> _Dataset entries_
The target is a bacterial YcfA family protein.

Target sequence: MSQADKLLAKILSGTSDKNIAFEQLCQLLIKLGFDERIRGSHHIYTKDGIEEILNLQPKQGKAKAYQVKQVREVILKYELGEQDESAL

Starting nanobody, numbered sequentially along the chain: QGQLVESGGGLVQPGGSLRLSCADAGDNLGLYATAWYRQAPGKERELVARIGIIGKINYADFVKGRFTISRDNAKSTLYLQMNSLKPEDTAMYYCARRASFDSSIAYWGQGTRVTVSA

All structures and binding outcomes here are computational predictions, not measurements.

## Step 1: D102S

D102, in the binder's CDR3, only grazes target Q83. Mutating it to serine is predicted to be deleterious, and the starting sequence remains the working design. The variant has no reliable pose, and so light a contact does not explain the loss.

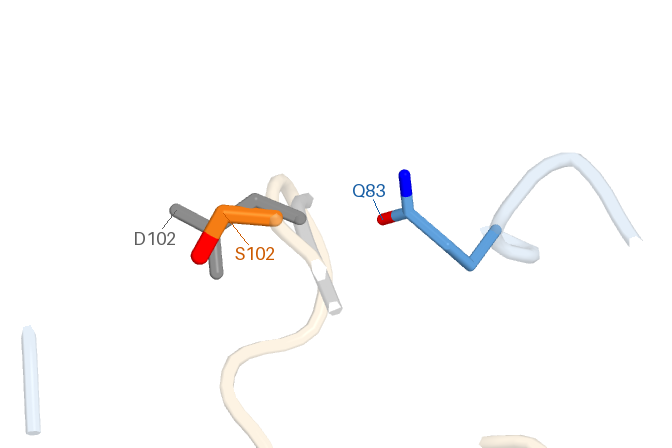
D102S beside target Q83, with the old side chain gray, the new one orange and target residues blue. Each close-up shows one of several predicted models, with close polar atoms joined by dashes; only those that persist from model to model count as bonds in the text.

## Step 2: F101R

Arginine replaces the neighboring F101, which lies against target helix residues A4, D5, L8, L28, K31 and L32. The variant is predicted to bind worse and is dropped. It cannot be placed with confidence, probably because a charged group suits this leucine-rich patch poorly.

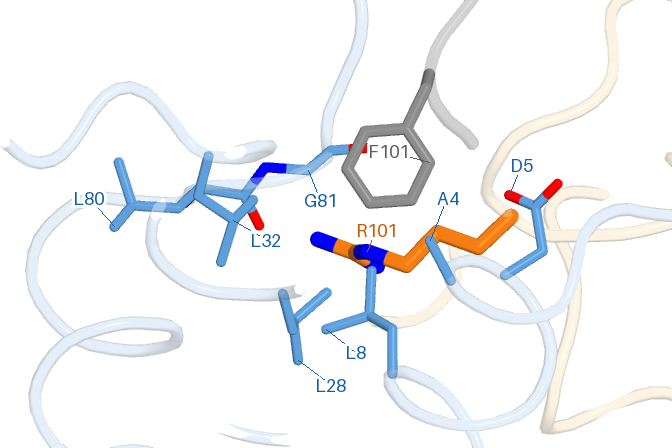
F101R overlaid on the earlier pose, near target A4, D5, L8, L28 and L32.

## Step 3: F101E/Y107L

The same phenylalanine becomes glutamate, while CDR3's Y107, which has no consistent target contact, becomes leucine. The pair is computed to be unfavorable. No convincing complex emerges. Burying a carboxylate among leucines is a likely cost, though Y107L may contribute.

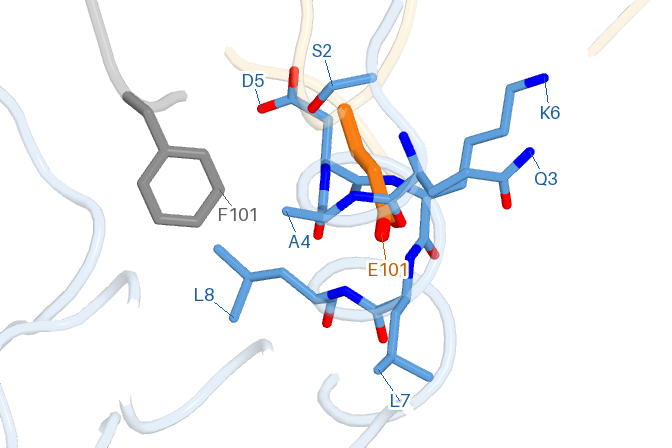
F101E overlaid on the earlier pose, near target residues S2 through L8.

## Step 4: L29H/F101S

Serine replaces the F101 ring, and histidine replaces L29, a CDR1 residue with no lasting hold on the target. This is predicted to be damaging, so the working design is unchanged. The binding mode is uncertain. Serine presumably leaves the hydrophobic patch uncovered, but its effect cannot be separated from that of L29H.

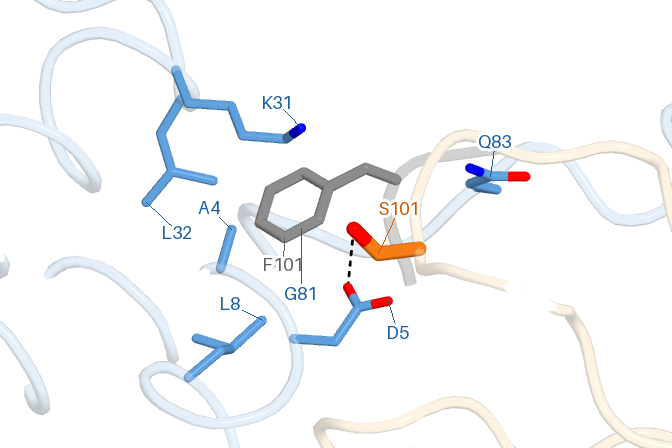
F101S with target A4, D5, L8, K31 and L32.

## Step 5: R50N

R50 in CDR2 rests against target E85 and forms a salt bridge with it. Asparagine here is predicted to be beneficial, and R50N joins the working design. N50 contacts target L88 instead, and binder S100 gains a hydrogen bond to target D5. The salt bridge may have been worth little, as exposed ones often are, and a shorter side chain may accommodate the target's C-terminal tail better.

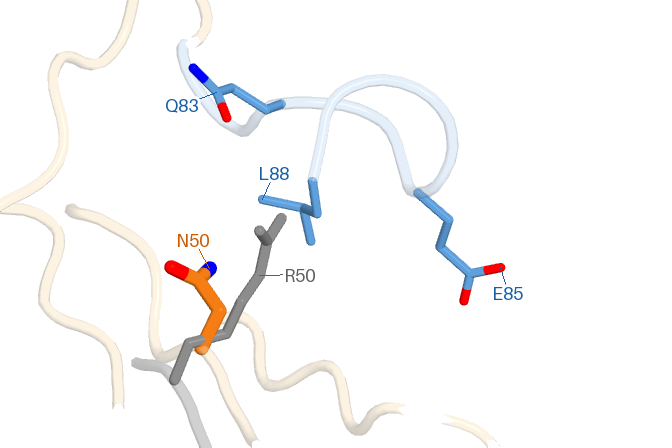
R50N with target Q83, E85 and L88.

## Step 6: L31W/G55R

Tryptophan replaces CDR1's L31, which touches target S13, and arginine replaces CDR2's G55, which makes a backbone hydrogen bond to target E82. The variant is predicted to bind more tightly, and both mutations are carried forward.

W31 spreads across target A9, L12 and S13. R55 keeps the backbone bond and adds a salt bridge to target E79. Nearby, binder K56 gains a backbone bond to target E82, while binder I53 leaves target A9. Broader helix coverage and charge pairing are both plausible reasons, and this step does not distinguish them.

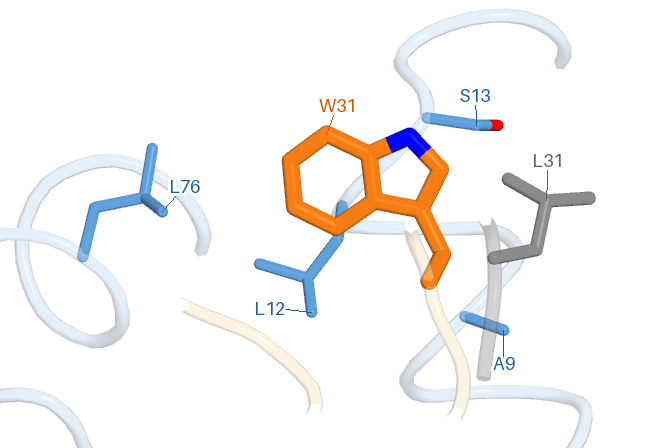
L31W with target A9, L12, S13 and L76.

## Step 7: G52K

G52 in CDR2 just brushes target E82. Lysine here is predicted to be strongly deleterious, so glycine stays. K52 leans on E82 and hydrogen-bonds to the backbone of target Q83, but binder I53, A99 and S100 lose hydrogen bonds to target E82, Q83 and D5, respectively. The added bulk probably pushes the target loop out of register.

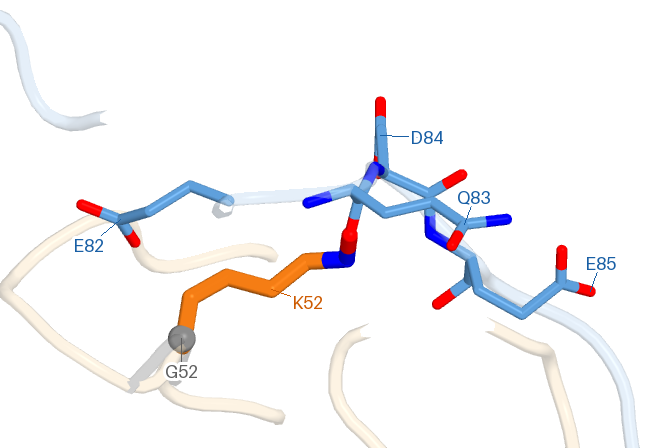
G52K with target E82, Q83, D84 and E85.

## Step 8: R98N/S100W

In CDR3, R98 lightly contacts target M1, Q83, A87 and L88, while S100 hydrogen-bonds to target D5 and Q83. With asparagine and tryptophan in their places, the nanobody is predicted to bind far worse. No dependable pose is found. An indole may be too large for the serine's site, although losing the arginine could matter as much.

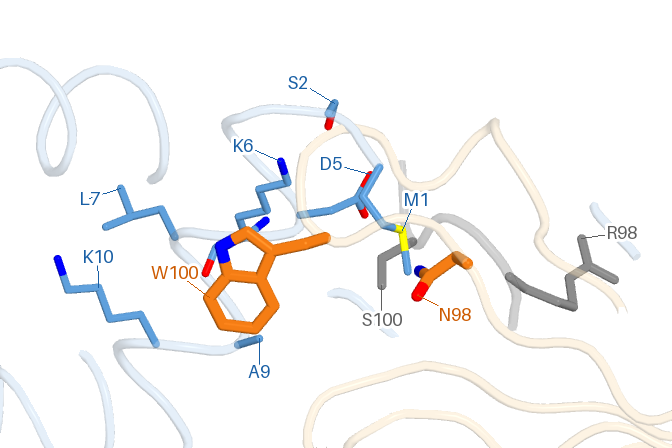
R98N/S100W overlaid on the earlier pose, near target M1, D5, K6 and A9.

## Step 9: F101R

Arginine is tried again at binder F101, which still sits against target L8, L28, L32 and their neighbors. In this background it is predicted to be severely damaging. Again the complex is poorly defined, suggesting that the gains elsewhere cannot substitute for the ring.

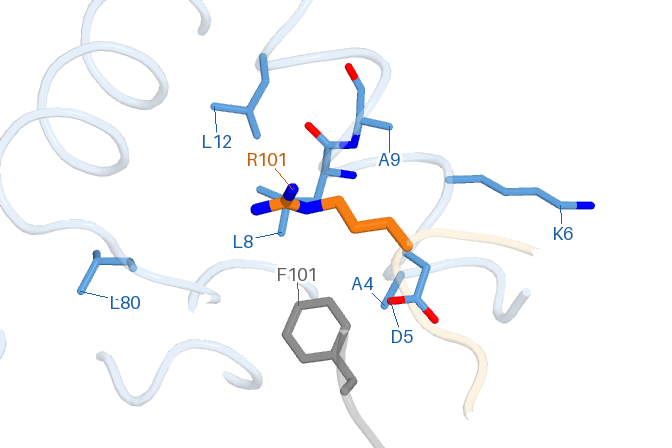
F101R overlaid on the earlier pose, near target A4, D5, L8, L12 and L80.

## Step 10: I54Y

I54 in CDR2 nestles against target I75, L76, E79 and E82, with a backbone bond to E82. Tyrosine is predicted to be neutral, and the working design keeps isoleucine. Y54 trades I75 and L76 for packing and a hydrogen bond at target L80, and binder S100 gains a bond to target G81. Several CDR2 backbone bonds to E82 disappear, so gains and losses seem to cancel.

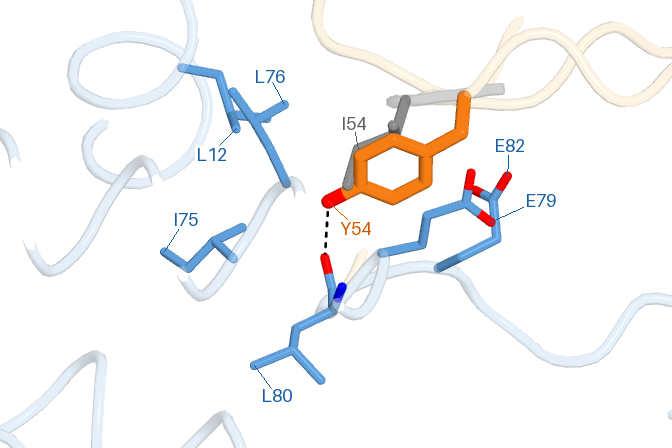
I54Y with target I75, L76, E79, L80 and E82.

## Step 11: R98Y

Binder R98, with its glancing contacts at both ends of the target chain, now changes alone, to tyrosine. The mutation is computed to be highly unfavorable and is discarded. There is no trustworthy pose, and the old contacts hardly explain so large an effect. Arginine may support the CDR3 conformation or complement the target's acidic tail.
...
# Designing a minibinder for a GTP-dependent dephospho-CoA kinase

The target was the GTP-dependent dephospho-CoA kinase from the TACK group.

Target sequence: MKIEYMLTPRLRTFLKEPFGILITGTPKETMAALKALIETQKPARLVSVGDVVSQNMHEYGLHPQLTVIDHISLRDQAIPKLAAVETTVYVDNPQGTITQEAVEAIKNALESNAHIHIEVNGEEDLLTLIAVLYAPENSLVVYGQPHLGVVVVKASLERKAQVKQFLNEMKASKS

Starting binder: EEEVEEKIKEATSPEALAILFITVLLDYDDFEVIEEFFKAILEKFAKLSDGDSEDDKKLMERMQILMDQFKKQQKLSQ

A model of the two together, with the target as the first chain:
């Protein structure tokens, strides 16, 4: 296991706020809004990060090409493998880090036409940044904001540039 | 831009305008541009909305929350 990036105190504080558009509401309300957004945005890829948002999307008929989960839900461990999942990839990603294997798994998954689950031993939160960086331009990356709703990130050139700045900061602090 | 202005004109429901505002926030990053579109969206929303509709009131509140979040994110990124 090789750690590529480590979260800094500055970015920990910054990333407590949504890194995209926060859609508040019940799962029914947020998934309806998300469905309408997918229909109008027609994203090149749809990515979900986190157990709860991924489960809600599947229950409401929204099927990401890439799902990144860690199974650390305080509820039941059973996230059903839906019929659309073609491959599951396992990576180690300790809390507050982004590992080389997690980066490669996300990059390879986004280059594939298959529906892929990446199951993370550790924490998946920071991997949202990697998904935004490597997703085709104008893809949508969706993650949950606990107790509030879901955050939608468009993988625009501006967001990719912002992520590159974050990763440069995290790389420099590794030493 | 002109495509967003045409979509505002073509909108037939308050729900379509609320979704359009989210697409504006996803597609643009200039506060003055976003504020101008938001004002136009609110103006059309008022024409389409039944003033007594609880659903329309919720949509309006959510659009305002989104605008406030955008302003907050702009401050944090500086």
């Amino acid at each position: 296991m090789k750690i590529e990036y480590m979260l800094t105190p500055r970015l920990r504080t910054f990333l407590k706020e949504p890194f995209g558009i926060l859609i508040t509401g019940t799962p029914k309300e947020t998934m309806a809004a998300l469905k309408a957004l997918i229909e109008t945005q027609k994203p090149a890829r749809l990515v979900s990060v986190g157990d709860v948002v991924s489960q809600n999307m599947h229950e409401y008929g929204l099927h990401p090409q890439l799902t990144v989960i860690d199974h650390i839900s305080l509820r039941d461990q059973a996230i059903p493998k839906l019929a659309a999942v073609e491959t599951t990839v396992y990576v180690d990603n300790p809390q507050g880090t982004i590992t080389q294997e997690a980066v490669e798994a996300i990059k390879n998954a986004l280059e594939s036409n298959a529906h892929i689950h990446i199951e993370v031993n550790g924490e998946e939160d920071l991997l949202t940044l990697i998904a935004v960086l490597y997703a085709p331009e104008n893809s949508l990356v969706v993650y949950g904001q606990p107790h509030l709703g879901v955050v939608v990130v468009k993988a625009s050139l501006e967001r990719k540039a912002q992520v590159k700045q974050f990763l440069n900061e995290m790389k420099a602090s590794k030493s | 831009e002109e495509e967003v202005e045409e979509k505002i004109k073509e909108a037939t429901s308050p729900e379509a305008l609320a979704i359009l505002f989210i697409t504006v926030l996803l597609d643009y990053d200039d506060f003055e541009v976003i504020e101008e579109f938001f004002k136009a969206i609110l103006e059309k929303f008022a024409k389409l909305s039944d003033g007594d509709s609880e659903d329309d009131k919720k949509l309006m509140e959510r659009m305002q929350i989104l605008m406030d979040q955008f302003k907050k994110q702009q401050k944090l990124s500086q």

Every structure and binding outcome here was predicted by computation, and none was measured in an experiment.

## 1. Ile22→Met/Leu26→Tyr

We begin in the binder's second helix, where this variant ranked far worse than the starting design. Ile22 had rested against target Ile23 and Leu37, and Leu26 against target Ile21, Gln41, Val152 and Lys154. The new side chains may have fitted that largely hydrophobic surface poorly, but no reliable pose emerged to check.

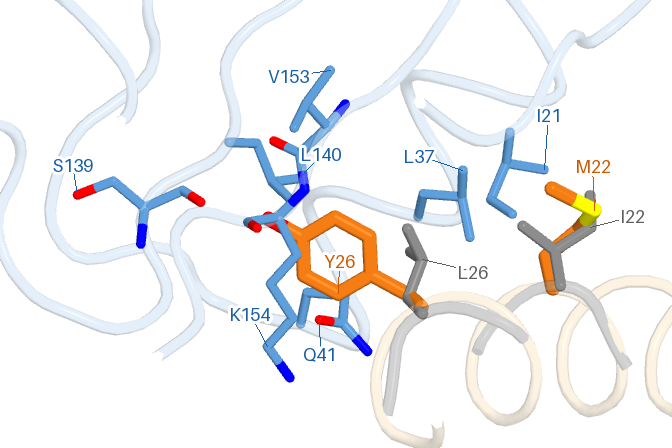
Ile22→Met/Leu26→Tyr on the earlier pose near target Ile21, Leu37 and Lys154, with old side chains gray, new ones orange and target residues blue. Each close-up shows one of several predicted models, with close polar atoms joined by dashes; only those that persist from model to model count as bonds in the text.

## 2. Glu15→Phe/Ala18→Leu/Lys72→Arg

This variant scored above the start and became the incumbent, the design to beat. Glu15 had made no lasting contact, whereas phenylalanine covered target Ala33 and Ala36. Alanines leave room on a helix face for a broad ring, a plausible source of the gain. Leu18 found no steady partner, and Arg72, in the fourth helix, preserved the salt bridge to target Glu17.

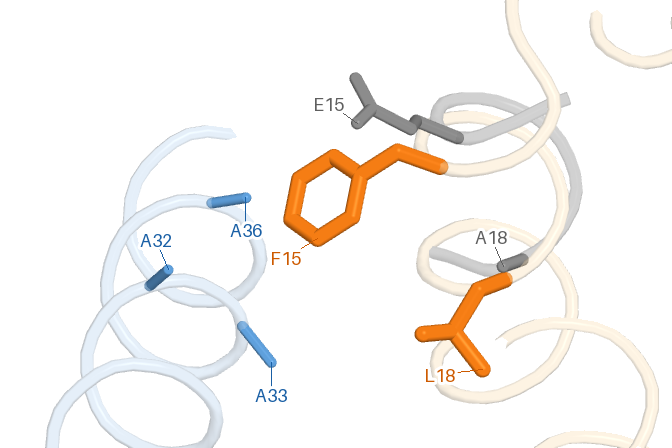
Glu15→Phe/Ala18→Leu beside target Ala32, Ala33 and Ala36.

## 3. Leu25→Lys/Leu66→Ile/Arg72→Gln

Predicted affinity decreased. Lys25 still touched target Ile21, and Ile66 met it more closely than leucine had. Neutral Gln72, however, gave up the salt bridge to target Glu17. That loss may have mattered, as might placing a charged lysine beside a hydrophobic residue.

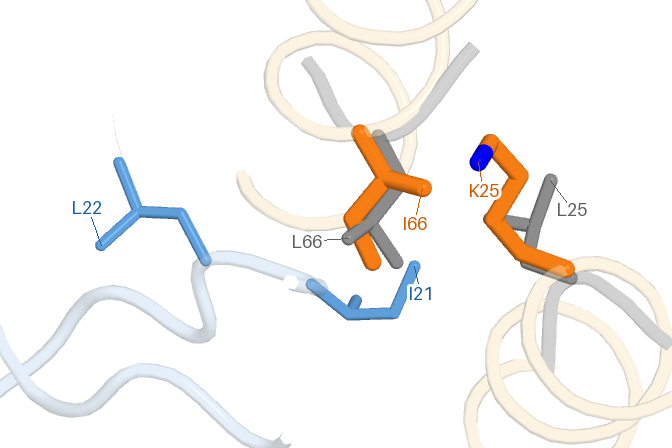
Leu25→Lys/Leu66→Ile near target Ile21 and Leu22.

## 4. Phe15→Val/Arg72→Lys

> _Problem to solve_
Give again the stretch of lines above from the one with "Every structure and" through the one with "## 3. Leu25→Lys/Leu66→Ile/Arg72→Gln", both ends kept, and copy no pictures.

> _Answer section_
Every structure and binding outcome here was predicted by computation, and none was measured in an experiment.

## 1. Ile22→Met/Leu26→Tyr

We begin in the binder's second helix, where this variant ranked far worse than the starting design. Ile22 had rested against target Ile23 and Leu37, and Leu26 against target Ile21, Gln41, Val152 and Lys154. The new side chains may have fitted that largely hydrophobic surface poorly, but no reliable pose emerged to check.

Ile22→Met/Leu26→Tyr on the earlier pose near target Ile21, Leu37 and Lys154, with old side chains gray, new ones orange and target residues blue. Each close-up shows one of several predicted models, with close polar atoms joined by dashes; only those that persist from model to model count as bonds in the text.

## 2. Glu15→Phe/Ala18→Leu/Lys72→Arg

This variant scored above the start and became the incumbent, the design to beat. Glu15 had made no lasting contact, whereas phenylalanine covered target Ala33 and Ala36. Alanines leave room on a helix face for a broad ring, a plausible source of the gain. Leu18 found no steady partner, and Arg72, in the fourth helix, preserved the salt bridge to target Glu17.

Glu15→Phe/Ala18→Leu beside target Ala32, Ala33 and Ala36.

## 3. Leu25→Lys/Leu66→Ile/Arg72→Gln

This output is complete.